- blad nr 5
- 8-3-2014
- auteur T. van Haperen
- Column
Feiten en waarheid
In De Telegraaf legt VO-raad voorzitter Rosenmöller zijn standpunt uit. Letterlijk: ‘Er dreigt een afrekencultuur te ontstaan rond de rekentoets. Het is goed om het rekenniveau van leerlingen te bepalen en daar het onderwijs op af te stemmen, maar deze toets mag geen voorwaarde vormen voor hun diploma.’ Volgens niet met naam genoemde deskundigen is de toets ook niet bedoeld als afrekenmiddel, maar als instrument om de voortgang van leerlingen te monitoren.

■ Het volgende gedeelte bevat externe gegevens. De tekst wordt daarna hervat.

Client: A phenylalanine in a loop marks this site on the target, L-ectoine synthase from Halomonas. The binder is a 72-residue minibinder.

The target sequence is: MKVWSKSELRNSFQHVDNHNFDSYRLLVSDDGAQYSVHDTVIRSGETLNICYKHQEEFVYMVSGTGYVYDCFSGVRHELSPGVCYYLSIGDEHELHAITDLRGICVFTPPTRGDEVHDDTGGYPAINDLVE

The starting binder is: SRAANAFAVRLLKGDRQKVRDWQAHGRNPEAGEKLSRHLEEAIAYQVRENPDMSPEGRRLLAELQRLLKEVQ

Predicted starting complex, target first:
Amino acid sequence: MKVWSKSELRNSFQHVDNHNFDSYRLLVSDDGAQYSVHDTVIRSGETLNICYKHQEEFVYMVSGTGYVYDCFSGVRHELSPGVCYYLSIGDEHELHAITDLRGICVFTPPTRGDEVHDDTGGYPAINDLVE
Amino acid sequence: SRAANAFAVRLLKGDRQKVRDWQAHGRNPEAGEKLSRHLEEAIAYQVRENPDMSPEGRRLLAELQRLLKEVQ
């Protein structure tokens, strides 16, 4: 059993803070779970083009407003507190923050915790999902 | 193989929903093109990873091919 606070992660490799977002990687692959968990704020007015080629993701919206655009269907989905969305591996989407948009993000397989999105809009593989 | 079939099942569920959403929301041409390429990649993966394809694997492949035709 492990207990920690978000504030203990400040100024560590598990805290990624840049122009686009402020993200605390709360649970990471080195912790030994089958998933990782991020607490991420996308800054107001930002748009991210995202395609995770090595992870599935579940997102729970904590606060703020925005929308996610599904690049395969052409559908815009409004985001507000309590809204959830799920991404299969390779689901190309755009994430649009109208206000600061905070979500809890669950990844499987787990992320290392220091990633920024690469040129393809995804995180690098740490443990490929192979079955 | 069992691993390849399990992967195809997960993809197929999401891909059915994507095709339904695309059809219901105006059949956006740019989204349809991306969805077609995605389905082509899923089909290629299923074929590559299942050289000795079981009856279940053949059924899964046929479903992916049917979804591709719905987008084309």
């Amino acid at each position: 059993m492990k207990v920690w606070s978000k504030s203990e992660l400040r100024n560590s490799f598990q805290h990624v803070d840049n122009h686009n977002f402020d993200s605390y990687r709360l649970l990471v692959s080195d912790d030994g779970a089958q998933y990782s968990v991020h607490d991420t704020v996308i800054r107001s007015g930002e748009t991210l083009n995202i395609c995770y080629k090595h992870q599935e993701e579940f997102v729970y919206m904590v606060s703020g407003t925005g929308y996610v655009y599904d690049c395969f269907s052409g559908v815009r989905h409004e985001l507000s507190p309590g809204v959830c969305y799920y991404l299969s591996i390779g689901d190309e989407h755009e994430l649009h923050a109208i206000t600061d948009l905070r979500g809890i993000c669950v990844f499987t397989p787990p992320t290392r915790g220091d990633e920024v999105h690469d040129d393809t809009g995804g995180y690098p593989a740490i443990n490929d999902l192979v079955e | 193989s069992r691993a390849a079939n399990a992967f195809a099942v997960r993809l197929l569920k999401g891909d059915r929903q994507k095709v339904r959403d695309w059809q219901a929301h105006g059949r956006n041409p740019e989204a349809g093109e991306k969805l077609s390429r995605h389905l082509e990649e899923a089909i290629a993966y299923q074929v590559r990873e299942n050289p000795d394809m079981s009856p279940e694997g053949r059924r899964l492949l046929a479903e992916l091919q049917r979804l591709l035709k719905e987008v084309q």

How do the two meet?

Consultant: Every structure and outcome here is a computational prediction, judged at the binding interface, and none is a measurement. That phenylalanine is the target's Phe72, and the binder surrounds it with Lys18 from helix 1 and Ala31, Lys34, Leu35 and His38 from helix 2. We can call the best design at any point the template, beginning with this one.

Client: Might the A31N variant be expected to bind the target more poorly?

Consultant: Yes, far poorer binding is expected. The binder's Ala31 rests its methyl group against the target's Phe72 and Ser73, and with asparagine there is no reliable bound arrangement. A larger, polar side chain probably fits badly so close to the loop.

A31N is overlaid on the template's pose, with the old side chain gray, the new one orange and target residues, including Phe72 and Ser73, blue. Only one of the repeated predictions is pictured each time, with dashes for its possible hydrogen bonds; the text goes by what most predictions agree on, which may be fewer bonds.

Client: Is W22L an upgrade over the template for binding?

Inderdaad, raar verhaal. Elke test die deel uitmaakt van het examen is een afrekening. Eén rekentoets, afgenomen in de voorexamenklas monitort ook geen vooruitgang. En na de meting het onderwijs afstemmen op achterstanden in basisschoolkennis, terwijl het eindexamen in zicht is, gekker moet het niet worden. En dat wordt het wel. Want dit is geen incident, maar een patroon, een patroon dat neigt naar onbehoorlijk bestuur; eerst de denkfout van politici, dan de sloop door toetsconstructeurs, afgemaakt met gesjoemel met resultaten.
Want ja, het is waar, pubers leren in de loop van hun schoolcarrière te weinig. En dat is niet goed. Maar dat geldt eveneens voor de beleidsreflex. Niveaudaling betekent altijd meer toetsen tegen een strengere norm. Deze robuuste aanpak op afstand moet aanzetten tot harder werken op school. En dan komen de toetsenmakers. Hun uitgangspunt luidt: een testvraag discrimineert. Dus algoritmen en feiten, vraag er niet naar, want leerlingen geven allemaal het goede antwoord. Vanwege die discriminatievoorwaarde worden de afrekenelementen verstopt in verhaaltjes. Examenopgaven bevatten in elk vak veel tekst en bronnen. Waarna de toets vooral een moeilijk te duiden vaardigheid meet, misschien wel intelligentie. Bij die eenmalige rekentoets werkt dat net wat radicaler. Want daar zit die 4-havo leerling. Na jarenlang getallen uit een machine rammen, moet hij nu ineens vanuit verhaaltjes rekenhandelingen verrichten. Dat gaat niet goed. De reactie van het bestuurlijk onderwijskundig complex op dergelijk falen is altijd eender. Als een stoere examennorm meer gezakten oplevert, werkt het College voor Examens die met een flexibele eindnorm weg. En de rekentoets, ach, die tellen we gewoon niet mee.
Zijn politici en bestuurders nu dom? Natuurlijk niet. Hun besluiten zijn gevoed met onderzoeksfeiten. Maar schrijver en Nobelprijswinnaar William Faulkner zei het al: ‘Facts and truth really don’t have to do much with each other.’ Leraren weten dat aanscherpen van eindexameneisen niet aanzet tot harder werken. Leren doe je tijdens de rit, niet aan de meet. En inzicht, discriminerende examenvragen, contexten, allemaal prachtig, maar kinderen moeten ook een aantal zaken gewoon weten. Daarom, discrimineer minder en oordeel daarna keihard. Op wat in de klas geleerd is.